#### GOAL OF THE EXERCISE:
Every entry should come back exactly as written, minus the pictures.

#### DATASET EXCERPTS:
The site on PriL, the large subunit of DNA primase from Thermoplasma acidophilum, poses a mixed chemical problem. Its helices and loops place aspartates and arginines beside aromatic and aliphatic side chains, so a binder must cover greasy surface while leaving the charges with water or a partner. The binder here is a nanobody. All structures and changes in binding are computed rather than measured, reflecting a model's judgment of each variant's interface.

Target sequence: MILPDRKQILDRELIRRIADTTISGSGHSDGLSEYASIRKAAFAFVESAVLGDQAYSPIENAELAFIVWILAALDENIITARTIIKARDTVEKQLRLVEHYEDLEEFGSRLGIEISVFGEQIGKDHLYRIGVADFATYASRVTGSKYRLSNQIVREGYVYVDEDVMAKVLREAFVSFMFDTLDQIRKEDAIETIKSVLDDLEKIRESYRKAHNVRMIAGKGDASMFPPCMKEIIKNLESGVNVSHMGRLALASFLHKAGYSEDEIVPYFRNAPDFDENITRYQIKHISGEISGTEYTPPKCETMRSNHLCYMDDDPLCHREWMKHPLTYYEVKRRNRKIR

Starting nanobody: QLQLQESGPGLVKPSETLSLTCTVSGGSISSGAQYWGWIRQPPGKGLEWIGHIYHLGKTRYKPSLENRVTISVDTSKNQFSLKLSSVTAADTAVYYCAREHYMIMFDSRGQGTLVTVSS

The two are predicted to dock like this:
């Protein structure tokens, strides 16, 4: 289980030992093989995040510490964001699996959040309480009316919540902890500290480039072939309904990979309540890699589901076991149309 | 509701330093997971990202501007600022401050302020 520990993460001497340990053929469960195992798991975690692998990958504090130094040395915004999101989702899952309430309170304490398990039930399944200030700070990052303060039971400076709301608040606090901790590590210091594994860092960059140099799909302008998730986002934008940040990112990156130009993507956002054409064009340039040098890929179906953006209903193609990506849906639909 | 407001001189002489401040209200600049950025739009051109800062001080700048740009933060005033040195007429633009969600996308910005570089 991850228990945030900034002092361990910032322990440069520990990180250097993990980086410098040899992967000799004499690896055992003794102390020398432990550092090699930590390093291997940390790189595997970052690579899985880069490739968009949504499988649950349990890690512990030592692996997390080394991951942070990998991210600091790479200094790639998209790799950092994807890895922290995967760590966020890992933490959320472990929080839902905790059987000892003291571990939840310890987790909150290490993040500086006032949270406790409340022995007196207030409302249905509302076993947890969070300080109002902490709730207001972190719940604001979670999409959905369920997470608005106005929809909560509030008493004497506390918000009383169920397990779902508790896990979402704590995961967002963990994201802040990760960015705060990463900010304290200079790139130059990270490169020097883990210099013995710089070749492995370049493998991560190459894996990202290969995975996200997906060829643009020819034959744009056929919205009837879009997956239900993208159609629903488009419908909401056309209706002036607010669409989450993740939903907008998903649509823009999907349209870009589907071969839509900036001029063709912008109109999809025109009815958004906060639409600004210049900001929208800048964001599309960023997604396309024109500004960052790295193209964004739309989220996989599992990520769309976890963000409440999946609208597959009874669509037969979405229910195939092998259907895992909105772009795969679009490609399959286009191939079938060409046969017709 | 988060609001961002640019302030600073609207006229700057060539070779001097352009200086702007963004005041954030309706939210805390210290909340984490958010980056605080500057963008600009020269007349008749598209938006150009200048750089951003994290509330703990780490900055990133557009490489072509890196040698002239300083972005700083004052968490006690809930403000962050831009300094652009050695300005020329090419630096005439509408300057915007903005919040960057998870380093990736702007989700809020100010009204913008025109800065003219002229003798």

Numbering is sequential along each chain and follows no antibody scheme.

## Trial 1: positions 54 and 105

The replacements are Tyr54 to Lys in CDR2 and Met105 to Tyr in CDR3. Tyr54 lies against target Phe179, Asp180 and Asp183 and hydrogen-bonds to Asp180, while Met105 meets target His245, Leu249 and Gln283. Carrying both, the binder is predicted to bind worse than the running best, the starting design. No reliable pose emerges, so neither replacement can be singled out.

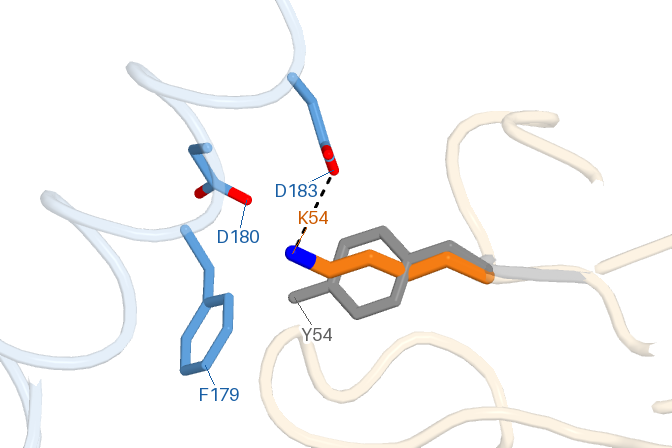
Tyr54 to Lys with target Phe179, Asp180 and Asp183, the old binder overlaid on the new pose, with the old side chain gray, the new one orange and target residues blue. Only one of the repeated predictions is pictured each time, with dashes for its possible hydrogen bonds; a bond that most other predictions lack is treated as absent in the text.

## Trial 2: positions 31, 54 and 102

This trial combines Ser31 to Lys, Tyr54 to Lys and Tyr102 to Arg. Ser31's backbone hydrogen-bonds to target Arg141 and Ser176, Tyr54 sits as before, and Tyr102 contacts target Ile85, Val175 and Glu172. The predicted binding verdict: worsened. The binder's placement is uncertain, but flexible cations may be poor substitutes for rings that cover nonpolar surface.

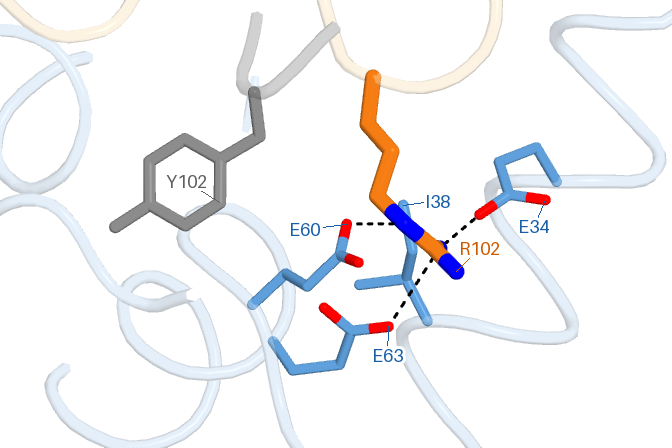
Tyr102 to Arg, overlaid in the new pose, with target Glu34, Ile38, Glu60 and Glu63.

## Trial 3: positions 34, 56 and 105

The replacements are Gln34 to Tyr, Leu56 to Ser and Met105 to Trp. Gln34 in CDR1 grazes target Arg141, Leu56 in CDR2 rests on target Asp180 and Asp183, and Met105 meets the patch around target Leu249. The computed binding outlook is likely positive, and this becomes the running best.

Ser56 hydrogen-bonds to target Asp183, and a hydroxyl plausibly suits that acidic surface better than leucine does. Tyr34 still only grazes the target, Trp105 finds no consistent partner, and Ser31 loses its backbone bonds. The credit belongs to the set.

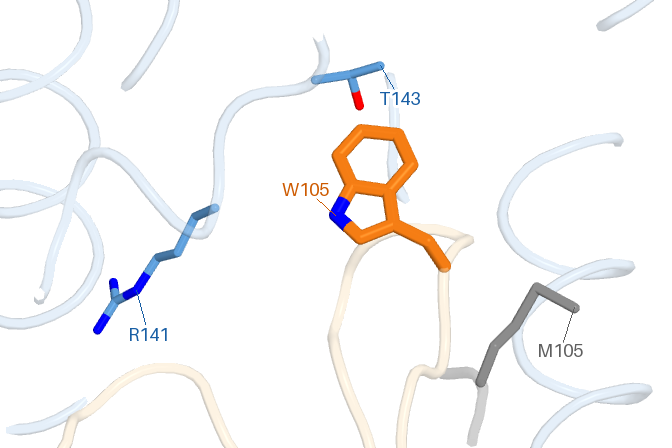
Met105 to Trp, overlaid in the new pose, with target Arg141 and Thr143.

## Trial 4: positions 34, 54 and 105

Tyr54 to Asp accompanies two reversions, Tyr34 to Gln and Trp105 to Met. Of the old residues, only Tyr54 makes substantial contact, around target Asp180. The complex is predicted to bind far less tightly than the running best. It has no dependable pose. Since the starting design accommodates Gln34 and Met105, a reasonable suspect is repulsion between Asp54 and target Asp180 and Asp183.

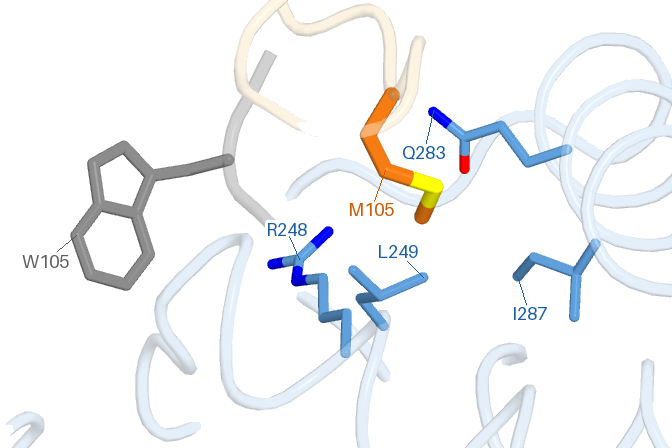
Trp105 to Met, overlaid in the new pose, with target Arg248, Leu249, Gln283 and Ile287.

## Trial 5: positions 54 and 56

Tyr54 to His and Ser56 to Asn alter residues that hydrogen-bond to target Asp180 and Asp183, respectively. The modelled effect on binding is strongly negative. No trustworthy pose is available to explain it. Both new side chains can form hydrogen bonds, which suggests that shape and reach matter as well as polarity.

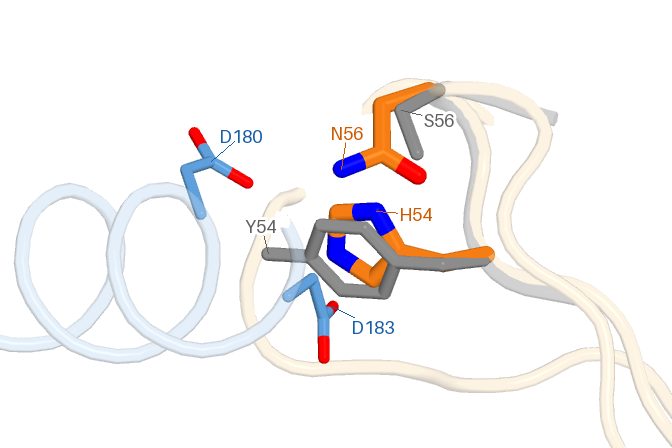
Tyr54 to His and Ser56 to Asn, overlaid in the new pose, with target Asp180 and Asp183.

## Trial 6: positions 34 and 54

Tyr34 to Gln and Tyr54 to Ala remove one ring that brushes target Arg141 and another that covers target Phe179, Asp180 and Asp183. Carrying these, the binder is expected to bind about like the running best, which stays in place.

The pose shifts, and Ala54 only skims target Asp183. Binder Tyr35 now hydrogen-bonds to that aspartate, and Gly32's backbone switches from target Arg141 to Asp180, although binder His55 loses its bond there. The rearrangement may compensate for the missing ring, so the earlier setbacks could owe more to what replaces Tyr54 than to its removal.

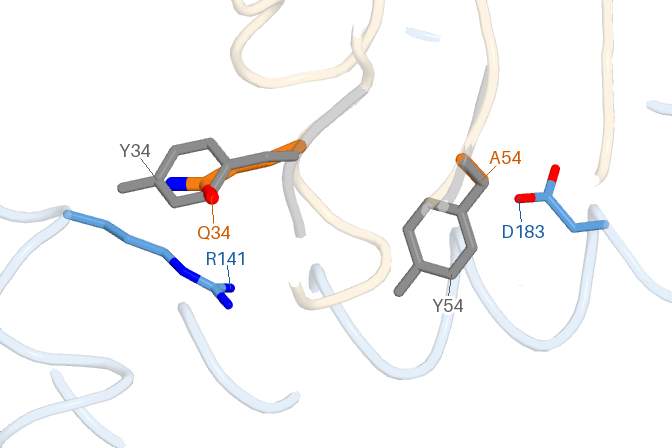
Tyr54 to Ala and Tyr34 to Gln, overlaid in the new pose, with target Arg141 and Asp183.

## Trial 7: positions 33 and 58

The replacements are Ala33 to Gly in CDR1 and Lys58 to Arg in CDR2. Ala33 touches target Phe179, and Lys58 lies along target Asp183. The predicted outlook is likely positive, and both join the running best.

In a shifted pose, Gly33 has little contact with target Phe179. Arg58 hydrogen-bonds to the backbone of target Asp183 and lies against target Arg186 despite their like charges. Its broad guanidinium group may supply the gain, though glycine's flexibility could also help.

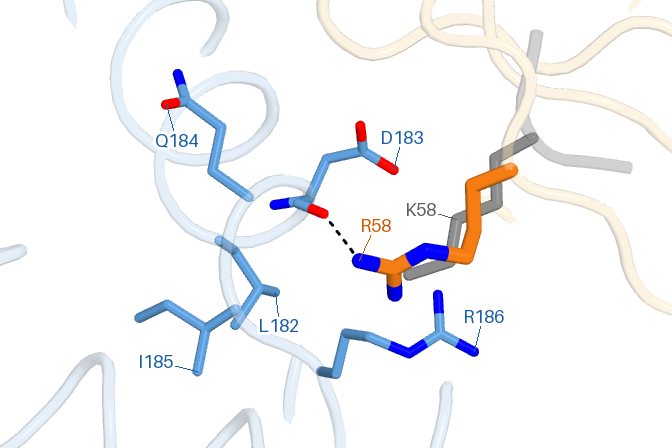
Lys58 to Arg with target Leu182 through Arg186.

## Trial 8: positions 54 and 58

#### SOLUTION TO THIS EXERCISE:
The site on PriL, the large subunit of DNA primase from Thermoplasma acidophilum, poses a mixed chemical problem. Its helices and loops place aspartates and arginines beside aromatic and aliphatic side chains, so a binder must cover greasy surface while leaving the charges with water or a partner. The binder here is a nanobody. All structures and changes in binding are computed rather than measured, reflecting a model's judgment of each variant's interface.

Target sequence: MILPDRKQILDRELIRRIADTTISGSGHSDGLSEYASIRKAAFAFVESAVLGDQAYSPIENAELAFIVWILAALDENIITARTIIKARDTVEKQLRLVEHYEDLEEFGSRLGIEISVFGEQIGKDHLYRIGVADFATYASRVTGSKYRLSNQIVREGYVYVDEDVMAKVLREAFVSFMFDTLDQIRKEDAIETIKSVLDDLEKIRESYRKAHNVRMIAGKGDASMFPPCMKEIIKNLESGVNVSHMGRLALASFLHKAGYSEDEIVPYFRNAPDFDENITRYQIKHISGEISGTEYTPPKCETMRSNHLCYMDDDPLCHREWMKHPLTYYEVKRRNRKIR

Starting nanobody: QLQLQESGPGLVKPSETLSLTCTVSGGSISSGAQYWGWIRQPPGKGLEWIGHIYHLGKTRYKPSLENRVTISVDTSKNQFSLKLSSVTAADTAVYYCAREHYMIMFDSRGQGTLVTVSS

The two are predicted to dock like this:
């Protein structure tokens, strides 16, 4: 289980030992093989995040510490964001699996959040309480009316919540902890500290480039072939309904990979309540890699589901076991149309 | 509701330093997971990202501007600022401050302020 520990993460001497340990053929469960195992798991975690692998990958504090130094040395915004999101989702899952309430309170304490398990039930399944200030700070990052303060039971400076709301608040606090901790590590210091594994860092960059140099799909302008998730986002934008940040990112990156130009993507956002054409064009340039040098890929179906953006209903193609990506849906639909 | 407001001189002489401040209200600049950025739009051109800062001080700048740009933060005033040195007429633009969600996308910005570089 991850228990945030900034002092361990910032322990440069520990990180250097993990980086410098040899992967000799004499690896055992003794102390020398432990550092090699930590390093291997940390790189595997970052690579899985880069490739968009949504499988649950349990890690512990030592692996997390080394991951942070990998991210600091790479200094790639998209790799950092994807890895922290995967760590966020890992933490959320472990929080839902905790059987000892003291571990939840310890987790909150290490993040500086006032949270406790409340022995007196207030409302249905509302076993947890969070300080109002902490709730207001972190719940604001979670999409959905369920997470608005106005929809909560509030008493004497506390918000009383169920397990779902508790896990979402704590995961967002963990994201802040990760960015705060990463900010304290200079790139130059990270490169020097883990210099013995710089070749492995370049493998991560190459894996990202290969995975996200997906060829643009020819034959744009056929919205009837879009997956239900993208159609629903488009419908909401056309209706002036607010669409989450993740939903907008998903649509823009999907349209870009589907071969839509900036001029063709912008109109999809025109009815958004906060639409600004210049900001929208800048964001599309960023997604396309024109500004960052790295193209964004739309989220996989599992990520769309976890963000409440999946609208597959009874669509037969979405229910195939092998259907895992909105772009795969679009490609399959286009191939079938060409046969017709 | 988060609001961002640019302030600073609207006229700057060539070779001097352009200086702007963004005041954030309706939210805390210290909340984490958010980056605080500057963008600009020269007349008749598209938006150009200048750089951003994290509330703990780490900055990133557009490489072509890196040698002239300083972005700083004052968490006690809930403000962050831009300094652009050695300005020329090419630096005439509408300057915007903005919040960057998870380093990736702007989700809020100010009204913008025109800065003219002229003798």

Numbering is sequential along each chain and follows no antibody scheme.

## Trial 1: positions 54 and 105

The replacements are Tyr54 to Lys in CDR2 and Met105 to Tyr in CDR3. Tyr54 lies against target Phe179, Asp180 and Asp183 and hydrogen-bonds to Asp180, while Met105 meets target His245, Leu249 and Gln283. Carrying both, the binder is predicted to bind worse than the running best, the starting design. No reliable pose emerges, so neither replacement can be singled out.

Tyr54 to Lys with target Phe179, Asp180 and Asp183, the old binder overlaid on the new pose, with the old side chain gray, the new one orange and target residues blue. Only one of the repeated predictions is pictured each time, with dashes for its possible hydrogen bonds; a bond that most other predictions lack is treated as absent in the text.

## Trial 2: positions 31, 54 and 102

This trial combines Ser31 to Lys, Tyr54 to Lys and Tyr102 to Arg. Ser31's backbone hydrogen-bonds to target Arg141 and Ser176, Tyr54 sits as before, and Tyr102 contacts target Ile85, Val175 and Glu172. The predicted binding verdict: worsened. The binder's placement is uncertain, but flexible cations may be poor substitutes for rings that cover nonpolar surface.

Tyr102 to Arg, overlaid in the new pose, with target Glu34, Ile38, Glu60 and Glu63.

## Trial 3: positions 34, 56 and 105

The replacements are Gln34 to Tyr, Leu56 to Ser and Met105 to Trp. Gln34 in CDR1 grazes target Arg141, Leu56 in CDR2 rests on target Asp180 and Asp183, and Met105 meets the patch around target Leu249. The computed binding outlook is likely positive, and this becomes the running best.

Ser56 hydrogen-bonds to target Asp183, and a hydroxyl plausibly suits that acidic surface better than leucine does. Tyr34 still only grazes the target, Trp105 finds no consistent partner, and Ser31 loses its backbone bonds. The credit belongs to the set.

Met105 to Trp, overlaid in the new pose, with target Arg141 and Thr143.

## Trial 4: positions 34, 54 and 105

Tyr54 to Asp accompanies two reversions, Tyr34 to Gln and Trp105 to Met. Of the old residues, only Tyr54 makes substantial contact, around target Asp180. The complex is predicted to bind far less tightly than the running best. It has no dependable pose. Since the starting design accommodates Gln34 and Met105, a reasonable suspect is repulsion between Asp54 and target Asp180 and Asp183.

Trp105 to Met, overlaid in the new pose, with target Arg248, Leu249, Gln283 and Ile287.

## Trial 5: positions 54 and 56

Tyr54 to His and Ser56 to Asn alter residues that hydrogen-bond to target Asp180 and Asp183, respectively. The modelled effect on binding is strongly negative. No trustworthy pose is available to explain it. Both new side chains can form hydrogen bonds, which suggests that shape and reach matter as well as polarity.

Tyr54 to His and Ser56 to Asn, overlaid in the new pose, with target Asp180 and Asp183.

## Trial 6: positions 34 and 54

Tyr34 to Gln and Tyr54 to Ala remove one ring that brushes target Arg141 and another that covers target Phe179, Asp180 and Asp183. Carrying these, the binder is expected to bind about like the running best, which stays in place.

The pose shifts, and Ala54 only skims target Asp183. Binder Tyr35 now hydrogen-bonds to that aspartate, and Gly32's backbone switches from target Arg141 to Asp180, although binder His55 loses its bond there. The rearrangement may compensate for the missing ring, so the earlier setbacks could owe more to what replaces Tyr54 than to its removal.

Tyr54 to Ala and Tyr34 to Gln, overlaid in the new pose, with target Arg141 and Asp183.

## Trial 7: positions 33 and 58

The replacements are Ala33 to Gly in CDR1 and Lys58 to Arg in CDR2. Ala33 touches target Phe179, and Lys58 lies along target Asp183. The predicted outlook is likely positive, and both join the running best.

In a shifted pose, Gly33 has little contact with target Phe179. Arg58 hydrogen-bonds to the backbone of target Asp183 and lies against target Arg186 despite their like charges. Its broad guanidinium group may supply the gain, though glycine's flexibility could also help.

Lys58 to Arg with target Leu182 through Arg186.

## Trial 8: positions 54 and 58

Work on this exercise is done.